= WORK REQUIRED =
The records sit below. Return every line in them that holds the word "Close".

Dataset records:
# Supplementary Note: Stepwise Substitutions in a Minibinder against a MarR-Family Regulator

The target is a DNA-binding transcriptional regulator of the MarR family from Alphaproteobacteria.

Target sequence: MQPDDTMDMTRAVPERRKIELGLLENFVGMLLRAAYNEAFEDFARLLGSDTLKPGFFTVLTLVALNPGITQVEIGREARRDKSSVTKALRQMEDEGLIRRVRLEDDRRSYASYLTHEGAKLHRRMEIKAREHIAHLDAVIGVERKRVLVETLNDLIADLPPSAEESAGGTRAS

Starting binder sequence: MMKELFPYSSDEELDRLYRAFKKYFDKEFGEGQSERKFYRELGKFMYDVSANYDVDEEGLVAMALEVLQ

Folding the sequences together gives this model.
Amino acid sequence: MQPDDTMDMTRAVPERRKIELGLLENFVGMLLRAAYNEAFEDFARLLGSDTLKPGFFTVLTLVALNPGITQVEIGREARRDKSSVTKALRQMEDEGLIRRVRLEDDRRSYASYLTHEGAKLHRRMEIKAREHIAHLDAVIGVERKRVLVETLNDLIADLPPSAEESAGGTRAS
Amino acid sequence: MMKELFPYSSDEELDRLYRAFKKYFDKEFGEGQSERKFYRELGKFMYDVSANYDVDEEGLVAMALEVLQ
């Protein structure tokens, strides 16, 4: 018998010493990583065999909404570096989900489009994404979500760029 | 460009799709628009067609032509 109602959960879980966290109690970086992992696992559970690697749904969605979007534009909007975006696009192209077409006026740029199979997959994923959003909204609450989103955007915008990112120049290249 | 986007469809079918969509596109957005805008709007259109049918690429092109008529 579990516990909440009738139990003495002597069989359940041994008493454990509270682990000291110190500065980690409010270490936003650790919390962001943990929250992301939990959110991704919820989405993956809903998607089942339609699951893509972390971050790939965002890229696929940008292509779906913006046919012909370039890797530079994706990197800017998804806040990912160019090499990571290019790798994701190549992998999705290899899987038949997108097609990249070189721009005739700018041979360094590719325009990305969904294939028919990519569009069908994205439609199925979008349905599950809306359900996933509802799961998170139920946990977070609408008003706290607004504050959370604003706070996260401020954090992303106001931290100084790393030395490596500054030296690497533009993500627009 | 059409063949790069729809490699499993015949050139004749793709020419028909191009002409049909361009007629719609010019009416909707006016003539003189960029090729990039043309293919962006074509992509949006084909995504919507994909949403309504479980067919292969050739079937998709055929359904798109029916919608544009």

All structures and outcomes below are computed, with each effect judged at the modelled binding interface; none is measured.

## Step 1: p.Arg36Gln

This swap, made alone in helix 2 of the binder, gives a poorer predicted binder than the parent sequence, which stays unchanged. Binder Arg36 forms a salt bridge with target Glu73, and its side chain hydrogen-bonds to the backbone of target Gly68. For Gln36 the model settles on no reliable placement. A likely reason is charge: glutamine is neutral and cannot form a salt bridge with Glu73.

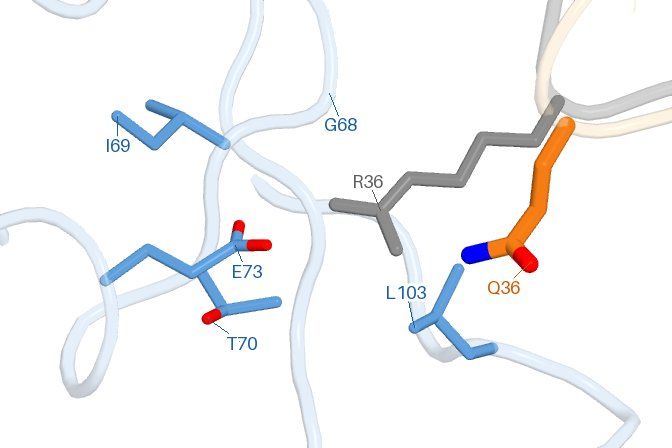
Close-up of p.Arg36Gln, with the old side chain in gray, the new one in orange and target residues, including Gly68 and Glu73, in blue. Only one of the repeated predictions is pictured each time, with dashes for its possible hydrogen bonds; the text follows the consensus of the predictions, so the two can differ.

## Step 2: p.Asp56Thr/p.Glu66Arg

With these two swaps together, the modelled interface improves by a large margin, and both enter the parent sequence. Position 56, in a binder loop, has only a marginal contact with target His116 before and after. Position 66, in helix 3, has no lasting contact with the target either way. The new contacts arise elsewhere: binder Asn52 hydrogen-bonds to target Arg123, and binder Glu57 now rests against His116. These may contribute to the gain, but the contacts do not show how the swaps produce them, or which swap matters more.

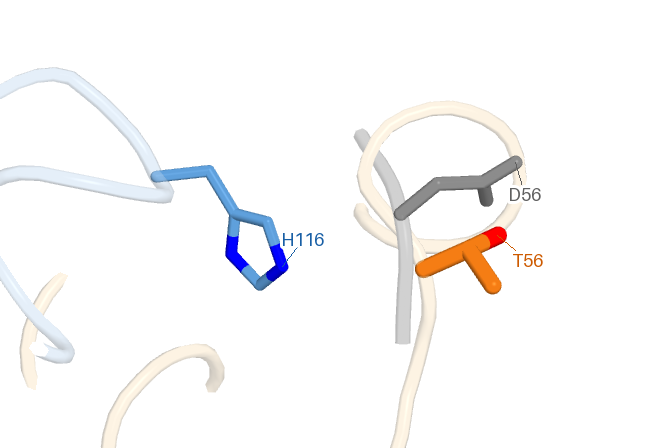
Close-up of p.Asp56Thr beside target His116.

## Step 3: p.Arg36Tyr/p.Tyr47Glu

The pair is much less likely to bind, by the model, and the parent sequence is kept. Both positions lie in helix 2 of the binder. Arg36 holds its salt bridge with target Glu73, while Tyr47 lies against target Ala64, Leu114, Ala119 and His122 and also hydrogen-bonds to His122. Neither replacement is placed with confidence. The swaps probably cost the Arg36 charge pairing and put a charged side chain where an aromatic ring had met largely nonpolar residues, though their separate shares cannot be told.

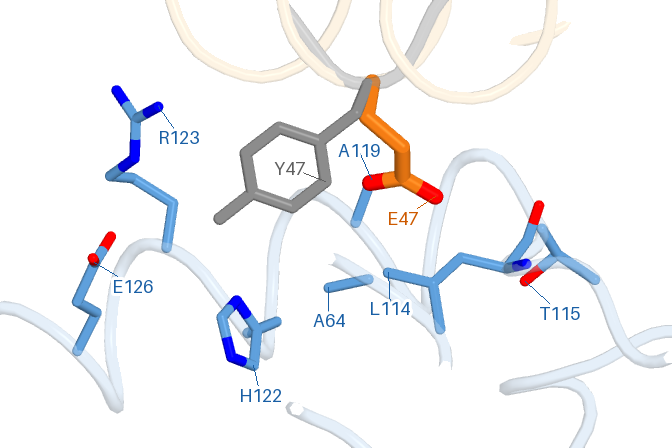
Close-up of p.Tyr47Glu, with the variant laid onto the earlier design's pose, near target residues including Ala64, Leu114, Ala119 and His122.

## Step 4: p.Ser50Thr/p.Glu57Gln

= RESPONSE TO THIS EXERCISE =
Close-up of p.Arg36Gln, with the old side chain in gray, the new one in orange and target residues, including Gly68 and Glu73, in blue. Only one of the repeated predictions is pictured each time, with dashes for its possible hydrogen bonds; the text follows the consensus of the predictions, so the two can differ.
Close-up of p.Asp56Thr beside target His116.
Close-up of p.Tyr47Glu, with the variant laid onto the earlier design's pose, near target residues including Ala64, Leu114, Ala119 and His122.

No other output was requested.